**WHAT IS REQUIRED**
Lines in the data below that contain the word "sequence" are to be copied.

Recorded data:
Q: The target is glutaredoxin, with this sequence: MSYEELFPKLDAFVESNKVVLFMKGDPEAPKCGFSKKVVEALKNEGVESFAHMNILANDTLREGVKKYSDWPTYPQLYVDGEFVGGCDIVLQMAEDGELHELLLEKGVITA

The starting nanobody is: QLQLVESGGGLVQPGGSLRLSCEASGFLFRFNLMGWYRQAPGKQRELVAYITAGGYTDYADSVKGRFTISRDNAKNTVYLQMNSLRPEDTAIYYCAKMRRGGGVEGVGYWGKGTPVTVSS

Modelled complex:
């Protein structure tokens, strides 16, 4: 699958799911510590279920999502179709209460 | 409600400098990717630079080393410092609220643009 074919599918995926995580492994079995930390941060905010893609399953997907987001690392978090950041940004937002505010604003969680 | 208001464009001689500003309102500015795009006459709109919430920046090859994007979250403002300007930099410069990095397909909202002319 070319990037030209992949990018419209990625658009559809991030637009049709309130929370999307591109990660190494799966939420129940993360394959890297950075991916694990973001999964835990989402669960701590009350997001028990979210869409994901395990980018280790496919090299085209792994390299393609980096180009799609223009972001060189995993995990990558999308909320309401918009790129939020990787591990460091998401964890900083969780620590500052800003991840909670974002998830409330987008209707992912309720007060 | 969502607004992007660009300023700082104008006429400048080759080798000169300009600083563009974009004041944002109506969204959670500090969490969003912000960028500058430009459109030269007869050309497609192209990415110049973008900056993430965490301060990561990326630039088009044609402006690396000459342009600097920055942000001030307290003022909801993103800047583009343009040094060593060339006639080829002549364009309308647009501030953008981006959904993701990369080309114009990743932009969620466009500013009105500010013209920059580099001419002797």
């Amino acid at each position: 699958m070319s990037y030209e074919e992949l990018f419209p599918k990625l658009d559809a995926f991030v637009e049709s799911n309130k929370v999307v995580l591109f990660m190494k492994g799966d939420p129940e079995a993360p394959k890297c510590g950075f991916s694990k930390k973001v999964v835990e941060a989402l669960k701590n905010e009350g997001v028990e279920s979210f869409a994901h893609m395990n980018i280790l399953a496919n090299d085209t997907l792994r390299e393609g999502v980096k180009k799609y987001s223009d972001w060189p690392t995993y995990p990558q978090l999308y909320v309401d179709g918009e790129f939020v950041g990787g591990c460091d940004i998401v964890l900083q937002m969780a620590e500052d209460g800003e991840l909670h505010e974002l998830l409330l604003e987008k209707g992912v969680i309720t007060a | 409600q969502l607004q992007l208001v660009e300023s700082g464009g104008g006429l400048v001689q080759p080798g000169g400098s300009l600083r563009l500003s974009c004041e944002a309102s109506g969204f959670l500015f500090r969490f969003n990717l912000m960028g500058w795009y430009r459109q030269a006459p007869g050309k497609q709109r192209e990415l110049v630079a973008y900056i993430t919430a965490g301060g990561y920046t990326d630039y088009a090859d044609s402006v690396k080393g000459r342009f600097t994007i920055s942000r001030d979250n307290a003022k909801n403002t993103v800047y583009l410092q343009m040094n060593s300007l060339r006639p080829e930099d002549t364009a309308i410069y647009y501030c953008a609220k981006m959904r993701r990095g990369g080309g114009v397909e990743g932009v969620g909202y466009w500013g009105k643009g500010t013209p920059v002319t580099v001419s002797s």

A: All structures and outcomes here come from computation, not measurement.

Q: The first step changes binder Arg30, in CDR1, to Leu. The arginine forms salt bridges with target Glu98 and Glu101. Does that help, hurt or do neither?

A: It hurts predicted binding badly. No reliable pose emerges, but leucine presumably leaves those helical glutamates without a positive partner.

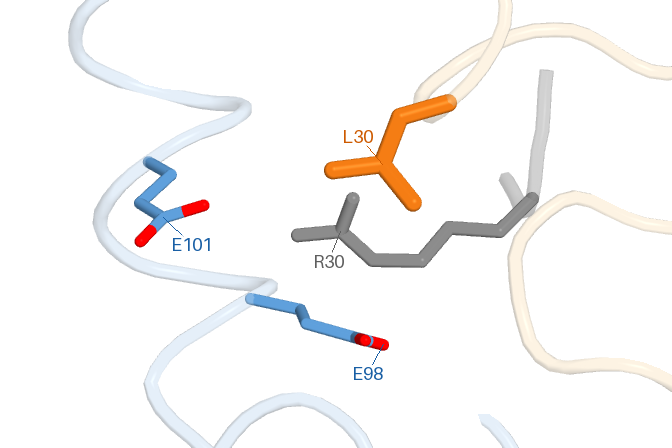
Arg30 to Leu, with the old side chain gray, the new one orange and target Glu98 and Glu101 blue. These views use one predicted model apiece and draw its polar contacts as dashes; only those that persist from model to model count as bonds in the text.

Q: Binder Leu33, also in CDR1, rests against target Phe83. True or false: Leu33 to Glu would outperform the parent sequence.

**RESPONSE**
Q: The target is glutaredoxin, with this sequence: MSYEELFPKLDAFVESNKVVLFMKGDPEAPKCGFSKKVVEALKNEGVESFAHMNILANDTLREGVKKYSDWPTYPQLYVDGEFVGGCDIVLQMAEDGELHELLLEKGVITA
Q: Binder Leu33, also in CDR1, rests against target Phe83. True or false: Leu33 to Glu would outperform the parent sequence.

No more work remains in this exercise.